Is he capable of selling nuclear secrets to the Russians or the Saudis, or the highest bidder? Is he capable of forgiving the Qataris of funding the single biggest act of violence and terror vs. the U.S.—committed 25 years ago this September 11— and accept gilded planes, gifts and billions of dollars in bribes from them and the Saudis?

Would Trump sell pardons to the highest bidders or the facilitators of such bribes, as he did with Michael Flynn, and then reward them with taxpayer-funded payouts for being prosecuted for crimes to which his handmaids pleaded guilty? Would Trump white wash the most heinous sex crimes committed against children in U.S. history, in which he participated, according to testimony given to the FBI? Would the porcine Pedofile protector profer a pardon for the female Sex Trafficker, Ghislaine Maxwell, who facilitated and participated in those crimes in exchange for her silence about his involvement?

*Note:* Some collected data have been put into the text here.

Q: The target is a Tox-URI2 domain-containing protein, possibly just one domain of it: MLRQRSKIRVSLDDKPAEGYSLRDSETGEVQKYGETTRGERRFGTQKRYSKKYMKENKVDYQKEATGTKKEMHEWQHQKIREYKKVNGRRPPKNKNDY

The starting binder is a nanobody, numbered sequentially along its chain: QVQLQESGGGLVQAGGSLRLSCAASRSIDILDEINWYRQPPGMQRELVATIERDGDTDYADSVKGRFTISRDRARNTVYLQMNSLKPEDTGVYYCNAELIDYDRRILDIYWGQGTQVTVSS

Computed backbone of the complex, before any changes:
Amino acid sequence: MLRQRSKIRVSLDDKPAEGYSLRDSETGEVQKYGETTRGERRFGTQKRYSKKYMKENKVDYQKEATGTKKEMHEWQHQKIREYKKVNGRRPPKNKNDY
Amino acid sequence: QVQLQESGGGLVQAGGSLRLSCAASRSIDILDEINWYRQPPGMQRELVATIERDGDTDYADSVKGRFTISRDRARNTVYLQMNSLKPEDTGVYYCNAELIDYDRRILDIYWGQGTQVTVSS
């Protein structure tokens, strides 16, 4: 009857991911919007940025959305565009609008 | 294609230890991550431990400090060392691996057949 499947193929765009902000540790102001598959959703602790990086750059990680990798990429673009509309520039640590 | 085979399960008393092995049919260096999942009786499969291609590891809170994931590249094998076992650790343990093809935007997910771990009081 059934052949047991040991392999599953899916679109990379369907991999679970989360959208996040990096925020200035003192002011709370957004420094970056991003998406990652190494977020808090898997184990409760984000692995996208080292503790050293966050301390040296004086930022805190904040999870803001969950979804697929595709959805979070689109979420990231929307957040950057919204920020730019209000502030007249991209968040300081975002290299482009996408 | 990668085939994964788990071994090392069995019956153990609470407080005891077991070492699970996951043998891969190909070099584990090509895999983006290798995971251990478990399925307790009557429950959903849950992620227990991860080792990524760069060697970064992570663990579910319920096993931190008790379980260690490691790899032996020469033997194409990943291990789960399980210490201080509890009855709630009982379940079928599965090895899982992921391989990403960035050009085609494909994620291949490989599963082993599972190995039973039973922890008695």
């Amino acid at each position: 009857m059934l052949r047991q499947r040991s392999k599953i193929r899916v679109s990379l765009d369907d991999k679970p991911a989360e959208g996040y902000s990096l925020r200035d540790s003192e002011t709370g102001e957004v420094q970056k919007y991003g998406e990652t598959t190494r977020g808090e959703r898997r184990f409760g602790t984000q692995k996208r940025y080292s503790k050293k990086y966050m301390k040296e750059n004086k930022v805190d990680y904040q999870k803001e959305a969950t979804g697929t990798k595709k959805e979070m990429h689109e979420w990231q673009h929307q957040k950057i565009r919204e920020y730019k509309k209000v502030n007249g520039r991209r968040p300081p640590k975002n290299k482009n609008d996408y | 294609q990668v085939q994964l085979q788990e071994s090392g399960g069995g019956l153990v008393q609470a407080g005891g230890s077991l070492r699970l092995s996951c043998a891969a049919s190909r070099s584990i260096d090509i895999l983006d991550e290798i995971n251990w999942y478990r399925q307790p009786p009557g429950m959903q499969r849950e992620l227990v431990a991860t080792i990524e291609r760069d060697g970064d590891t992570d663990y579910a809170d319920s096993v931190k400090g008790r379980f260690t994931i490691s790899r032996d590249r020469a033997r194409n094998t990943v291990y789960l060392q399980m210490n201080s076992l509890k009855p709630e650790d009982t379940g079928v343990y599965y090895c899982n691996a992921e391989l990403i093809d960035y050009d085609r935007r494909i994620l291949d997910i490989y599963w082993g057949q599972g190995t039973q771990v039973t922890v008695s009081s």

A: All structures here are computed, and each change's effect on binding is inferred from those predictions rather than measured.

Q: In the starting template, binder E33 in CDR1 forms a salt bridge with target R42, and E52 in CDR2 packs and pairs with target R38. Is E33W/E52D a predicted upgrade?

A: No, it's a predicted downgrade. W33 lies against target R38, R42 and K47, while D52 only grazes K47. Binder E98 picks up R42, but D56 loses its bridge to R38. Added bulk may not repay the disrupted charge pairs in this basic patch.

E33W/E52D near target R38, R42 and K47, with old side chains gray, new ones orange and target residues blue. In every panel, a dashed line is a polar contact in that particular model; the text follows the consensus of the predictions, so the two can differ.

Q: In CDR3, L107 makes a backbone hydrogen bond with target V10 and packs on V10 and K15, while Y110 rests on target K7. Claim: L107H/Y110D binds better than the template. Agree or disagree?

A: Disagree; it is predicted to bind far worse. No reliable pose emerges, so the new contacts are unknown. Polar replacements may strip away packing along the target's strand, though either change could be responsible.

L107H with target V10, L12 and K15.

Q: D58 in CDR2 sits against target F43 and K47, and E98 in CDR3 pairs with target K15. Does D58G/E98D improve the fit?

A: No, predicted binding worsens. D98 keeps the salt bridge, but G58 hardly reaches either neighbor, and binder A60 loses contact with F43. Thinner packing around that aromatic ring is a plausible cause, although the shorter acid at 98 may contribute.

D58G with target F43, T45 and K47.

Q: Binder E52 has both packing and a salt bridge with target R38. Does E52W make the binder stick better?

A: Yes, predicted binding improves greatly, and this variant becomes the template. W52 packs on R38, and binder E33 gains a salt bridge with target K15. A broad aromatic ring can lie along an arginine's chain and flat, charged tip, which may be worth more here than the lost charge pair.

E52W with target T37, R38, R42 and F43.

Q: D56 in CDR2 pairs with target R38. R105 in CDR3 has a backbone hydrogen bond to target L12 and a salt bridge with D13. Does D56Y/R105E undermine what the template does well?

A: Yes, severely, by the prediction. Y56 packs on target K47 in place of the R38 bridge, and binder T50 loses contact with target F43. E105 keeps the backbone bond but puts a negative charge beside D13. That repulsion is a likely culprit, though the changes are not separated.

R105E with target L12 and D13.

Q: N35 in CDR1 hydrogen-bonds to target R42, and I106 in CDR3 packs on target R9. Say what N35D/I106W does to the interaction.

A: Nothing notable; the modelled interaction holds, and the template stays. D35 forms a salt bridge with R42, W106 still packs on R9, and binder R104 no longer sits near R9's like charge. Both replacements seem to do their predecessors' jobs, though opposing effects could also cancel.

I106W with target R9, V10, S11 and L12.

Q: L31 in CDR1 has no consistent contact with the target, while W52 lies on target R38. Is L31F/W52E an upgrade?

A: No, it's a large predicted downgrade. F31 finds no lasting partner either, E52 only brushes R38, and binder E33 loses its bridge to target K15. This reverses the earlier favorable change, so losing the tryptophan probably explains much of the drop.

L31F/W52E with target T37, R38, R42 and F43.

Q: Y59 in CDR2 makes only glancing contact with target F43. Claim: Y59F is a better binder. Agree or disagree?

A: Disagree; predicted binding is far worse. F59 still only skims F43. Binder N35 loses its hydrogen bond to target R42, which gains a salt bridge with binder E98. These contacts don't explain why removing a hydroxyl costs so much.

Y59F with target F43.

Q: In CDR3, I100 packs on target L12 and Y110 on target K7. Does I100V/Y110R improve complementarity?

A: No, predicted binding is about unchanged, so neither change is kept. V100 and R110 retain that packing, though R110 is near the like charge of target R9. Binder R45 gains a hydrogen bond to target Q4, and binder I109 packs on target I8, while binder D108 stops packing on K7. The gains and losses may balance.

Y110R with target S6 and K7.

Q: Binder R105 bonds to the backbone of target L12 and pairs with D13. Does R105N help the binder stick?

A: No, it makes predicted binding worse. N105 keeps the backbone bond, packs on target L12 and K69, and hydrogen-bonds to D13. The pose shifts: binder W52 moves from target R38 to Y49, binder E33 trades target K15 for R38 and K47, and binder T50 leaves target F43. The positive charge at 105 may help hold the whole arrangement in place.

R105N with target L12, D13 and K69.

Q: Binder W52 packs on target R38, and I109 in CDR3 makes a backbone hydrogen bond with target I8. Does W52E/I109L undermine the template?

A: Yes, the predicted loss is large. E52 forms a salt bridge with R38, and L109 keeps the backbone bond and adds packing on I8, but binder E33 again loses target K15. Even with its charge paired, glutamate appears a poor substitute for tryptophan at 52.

Perhaps, the only appropriate eulogy that could be given for Trump’s lawless, truthless, soul-less half-century headlong flight from accountability of any kind for every crime he ever committed, and his unending drag show of distraction in public, is a variation on the theme expressed by the ghost of Ethel Rosenberg—thrice electrocuted– over Roy Cohn’s deathbed:

Better he never had never lived a public life at all.”